▶ WHAT THE TASK ASKS: Every line of the data that contains the string "helical" must be copied.

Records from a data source

···

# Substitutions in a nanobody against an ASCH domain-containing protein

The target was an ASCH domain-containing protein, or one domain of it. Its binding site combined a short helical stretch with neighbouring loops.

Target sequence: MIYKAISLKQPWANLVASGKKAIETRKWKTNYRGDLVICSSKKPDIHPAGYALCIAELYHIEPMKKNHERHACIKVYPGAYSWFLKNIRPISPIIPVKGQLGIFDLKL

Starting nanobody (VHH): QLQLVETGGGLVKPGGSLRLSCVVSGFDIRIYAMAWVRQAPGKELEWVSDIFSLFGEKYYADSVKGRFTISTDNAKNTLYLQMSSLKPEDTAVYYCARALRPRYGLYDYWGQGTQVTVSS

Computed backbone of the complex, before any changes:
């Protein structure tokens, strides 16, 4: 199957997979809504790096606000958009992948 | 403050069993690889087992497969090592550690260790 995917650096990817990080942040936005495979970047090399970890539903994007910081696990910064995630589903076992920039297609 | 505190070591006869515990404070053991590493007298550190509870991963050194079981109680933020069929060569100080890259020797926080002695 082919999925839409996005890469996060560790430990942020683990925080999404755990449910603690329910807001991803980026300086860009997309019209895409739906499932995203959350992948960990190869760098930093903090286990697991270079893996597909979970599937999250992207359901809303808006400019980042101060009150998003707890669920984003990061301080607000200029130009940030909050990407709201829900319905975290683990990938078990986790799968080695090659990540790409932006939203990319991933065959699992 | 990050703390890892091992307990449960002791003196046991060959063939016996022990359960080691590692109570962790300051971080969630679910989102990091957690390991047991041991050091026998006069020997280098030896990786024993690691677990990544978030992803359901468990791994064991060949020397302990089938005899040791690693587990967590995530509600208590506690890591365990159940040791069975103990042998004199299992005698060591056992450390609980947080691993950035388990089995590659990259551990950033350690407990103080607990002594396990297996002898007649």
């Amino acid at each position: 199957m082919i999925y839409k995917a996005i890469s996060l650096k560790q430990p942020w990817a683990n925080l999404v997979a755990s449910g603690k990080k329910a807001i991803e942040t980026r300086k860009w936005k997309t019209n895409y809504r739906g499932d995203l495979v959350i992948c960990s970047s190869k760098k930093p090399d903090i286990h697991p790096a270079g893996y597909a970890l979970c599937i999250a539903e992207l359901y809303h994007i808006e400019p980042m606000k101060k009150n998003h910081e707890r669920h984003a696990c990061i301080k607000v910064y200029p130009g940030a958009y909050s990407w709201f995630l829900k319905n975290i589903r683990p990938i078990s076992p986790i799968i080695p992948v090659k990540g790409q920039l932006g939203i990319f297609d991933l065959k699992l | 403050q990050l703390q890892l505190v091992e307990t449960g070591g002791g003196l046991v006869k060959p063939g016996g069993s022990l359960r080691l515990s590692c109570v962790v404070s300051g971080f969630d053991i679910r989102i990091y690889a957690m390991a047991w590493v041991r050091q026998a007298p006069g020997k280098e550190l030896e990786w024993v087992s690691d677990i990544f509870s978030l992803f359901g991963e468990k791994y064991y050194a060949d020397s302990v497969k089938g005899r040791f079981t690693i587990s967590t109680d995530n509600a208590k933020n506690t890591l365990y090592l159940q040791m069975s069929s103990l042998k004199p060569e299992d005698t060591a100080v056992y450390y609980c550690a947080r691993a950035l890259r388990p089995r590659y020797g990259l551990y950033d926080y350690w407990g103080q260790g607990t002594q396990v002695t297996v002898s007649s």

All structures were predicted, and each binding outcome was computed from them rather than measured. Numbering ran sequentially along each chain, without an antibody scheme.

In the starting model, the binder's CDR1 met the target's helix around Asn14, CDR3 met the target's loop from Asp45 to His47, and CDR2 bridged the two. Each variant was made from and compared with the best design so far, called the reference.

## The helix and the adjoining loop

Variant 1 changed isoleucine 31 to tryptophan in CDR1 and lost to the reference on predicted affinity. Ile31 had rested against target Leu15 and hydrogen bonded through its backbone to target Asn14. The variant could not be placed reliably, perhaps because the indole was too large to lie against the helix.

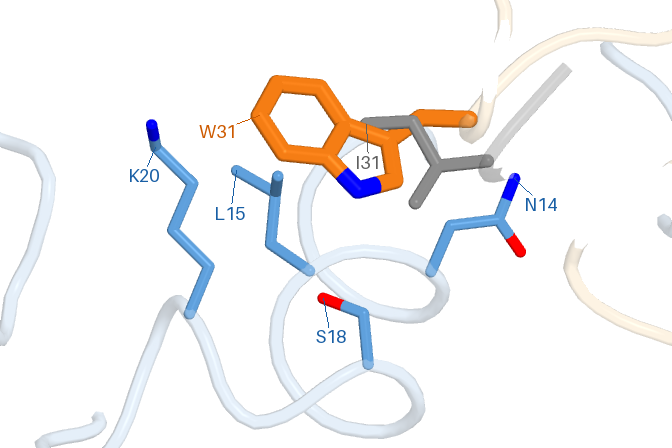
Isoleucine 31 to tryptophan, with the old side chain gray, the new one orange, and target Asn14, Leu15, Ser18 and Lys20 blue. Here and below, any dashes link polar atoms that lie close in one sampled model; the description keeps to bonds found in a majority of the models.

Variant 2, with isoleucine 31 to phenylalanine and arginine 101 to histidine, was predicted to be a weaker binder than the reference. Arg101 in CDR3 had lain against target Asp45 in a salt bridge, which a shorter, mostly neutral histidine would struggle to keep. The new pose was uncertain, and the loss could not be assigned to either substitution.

···

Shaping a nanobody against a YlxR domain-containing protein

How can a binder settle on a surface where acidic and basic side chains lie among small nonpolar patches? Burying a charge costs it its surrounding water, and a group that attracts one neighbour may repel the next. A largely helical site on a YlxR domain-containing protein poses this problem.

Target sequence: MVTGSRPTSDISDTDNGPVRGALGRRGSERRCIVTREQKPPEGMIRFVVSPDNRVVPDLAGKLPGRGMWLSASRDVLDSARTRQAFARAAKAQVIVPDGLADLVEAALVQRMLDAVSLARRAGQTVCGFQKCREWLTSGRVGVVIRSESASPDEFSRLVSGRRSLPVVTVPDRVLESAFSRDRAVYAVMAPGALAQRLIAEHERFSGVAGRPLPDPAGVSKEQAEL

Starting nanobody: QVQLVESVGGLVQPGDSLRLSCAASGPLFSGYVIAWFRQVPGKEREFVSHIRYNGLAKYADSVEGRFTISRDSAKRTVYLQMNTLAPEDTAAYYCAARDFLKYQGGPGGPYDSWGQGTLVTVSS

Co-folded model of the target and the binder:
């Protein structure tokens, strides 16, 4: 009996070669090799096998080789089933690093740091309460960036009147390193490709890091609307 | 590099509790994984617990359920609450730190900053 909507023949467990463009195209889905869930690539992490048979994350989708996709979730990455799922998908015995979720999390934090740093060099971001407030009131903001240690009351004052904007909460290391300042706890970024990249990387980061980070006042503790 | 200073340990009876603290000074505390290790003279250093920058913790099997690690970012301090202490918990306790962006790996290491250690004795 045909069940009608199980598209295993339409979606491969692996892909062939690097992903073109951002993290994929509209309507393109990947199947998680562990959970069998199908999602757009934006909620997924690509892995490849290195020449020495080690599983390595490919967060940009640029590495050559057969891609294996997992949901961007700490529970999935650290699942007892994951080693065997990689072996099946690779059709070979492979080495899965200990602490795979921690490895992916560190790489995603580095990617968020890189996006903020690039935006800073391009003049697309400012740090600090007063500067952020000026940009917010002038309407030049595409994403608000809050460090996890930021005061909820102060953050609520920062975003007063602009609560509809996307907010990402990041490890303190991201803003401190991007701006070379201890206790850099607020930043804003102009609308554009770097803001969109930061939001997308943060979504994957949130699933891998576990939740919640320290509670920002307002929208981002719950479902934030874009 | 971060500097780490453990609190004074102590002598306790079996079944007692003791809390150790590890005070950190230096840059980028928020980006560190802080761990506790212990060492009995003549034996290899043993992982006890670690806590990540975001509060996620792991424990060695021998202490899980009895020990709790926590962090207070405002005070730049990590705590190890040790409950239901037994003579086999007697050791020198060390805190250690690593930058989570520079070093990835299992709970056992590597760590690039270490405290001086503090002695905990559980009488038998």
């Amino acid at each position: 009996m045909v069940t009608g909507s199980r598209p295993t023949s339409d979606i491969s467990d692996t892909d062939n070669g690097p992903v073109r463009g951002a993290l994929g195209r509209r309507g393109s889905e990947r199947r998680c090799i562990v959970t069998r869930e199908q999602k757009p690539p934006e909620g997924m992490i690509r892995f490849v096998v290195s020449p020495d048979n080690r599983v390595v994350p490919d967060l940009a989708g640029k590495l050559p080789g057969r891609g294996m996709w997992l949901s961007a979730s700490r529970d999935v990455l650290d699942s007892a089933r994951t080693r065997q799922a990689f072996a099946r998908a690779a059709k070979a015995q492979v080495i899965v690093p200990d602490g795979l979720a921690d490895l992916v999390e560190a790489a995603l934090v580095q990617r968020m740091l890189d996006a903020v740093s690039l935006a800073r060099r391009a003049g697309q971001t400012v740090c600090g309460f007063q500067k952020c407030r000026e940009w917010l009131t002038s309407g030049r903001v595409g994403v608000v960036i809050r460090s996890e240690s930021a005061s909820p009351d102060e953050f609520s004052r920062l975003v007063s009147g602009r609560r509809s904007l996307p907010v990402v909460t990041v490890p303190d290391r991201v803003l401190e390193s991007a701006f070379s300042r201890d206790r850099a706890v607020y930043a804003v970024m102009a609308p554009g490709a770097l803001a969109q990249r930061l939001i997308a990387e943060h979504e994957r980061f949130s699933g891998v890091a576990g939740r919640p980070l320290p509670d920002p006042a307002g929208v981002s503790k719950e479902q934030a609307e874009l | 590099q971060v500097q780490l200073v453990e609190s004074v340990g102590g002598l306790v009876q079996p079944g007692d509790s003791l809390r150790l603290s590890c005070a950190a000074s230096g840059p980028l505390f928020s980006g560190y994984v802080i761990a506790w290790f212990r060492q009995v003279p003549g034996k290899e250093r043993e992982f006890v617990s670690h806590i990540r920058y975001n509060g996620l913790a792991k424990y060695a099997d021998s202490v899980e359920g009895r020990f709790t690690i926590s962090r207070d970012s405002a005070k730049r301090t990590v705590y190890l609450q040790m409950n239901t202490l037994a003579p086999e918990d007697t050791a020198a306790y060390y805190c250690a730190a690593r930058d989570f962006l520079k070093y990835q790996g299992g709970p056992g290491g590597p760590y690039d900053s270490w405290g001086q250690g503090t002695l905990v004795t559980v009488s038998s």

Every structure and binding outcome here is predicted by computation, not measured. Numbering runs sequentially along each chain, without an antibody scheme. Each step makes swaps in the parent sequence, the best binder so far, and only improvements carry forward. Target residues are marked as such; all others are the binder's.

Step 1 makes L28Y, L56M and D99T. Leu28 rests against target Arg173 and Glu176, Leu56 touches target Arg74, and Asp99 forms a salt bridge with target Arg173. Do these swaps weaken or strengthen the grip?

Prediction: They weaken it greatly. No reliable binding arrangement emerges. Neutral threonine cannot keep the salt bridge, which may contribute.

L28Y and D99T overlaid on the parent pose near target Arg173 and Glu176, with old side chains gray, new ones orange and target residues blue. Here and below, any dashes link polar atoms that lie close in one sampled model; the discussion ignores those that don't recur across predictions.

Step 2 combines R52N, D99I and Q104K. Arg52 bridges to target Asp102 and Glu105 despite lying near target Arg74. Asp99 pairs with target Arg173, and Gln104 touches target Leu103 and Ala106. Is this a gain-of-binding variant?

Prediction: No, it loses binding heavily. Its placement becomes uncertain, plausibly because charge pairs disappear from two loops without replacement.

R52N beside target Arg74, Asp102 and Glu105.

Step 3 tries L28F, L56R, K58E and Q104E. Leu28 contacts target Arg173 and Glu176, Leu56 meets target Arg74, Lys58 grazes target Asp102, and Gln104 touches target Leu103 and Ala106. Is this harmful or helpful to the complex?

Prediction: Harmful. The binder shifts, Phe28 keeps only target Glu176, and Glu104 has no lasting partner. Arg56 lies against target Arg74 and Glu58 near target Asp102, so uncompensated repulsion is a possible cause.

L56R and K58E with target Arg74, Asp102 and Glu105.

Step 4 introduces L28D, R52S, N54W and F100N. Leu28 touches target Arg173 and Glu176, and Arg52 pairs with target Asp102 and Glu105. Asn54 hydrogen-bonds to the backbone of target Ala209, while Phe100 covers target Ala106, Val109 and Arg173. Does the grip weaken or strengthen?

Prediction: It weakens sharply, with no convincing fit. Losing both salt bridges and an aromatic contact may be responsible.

···

▶ OUTPUT FOR THIS TASK:
The target was an ASCH domain-containing protein, or one domain of it. Its binding site combined a short helical stretch with neighbouring loops.
How can a binder settle on a surface where acidic and basic side chains lie among small nonpolar patches? Burying a charge costs it its surrounding water, and a group that attracts one neighbour may repel the next. A largely helical site on a YlxR domain-containing protein poses this problem.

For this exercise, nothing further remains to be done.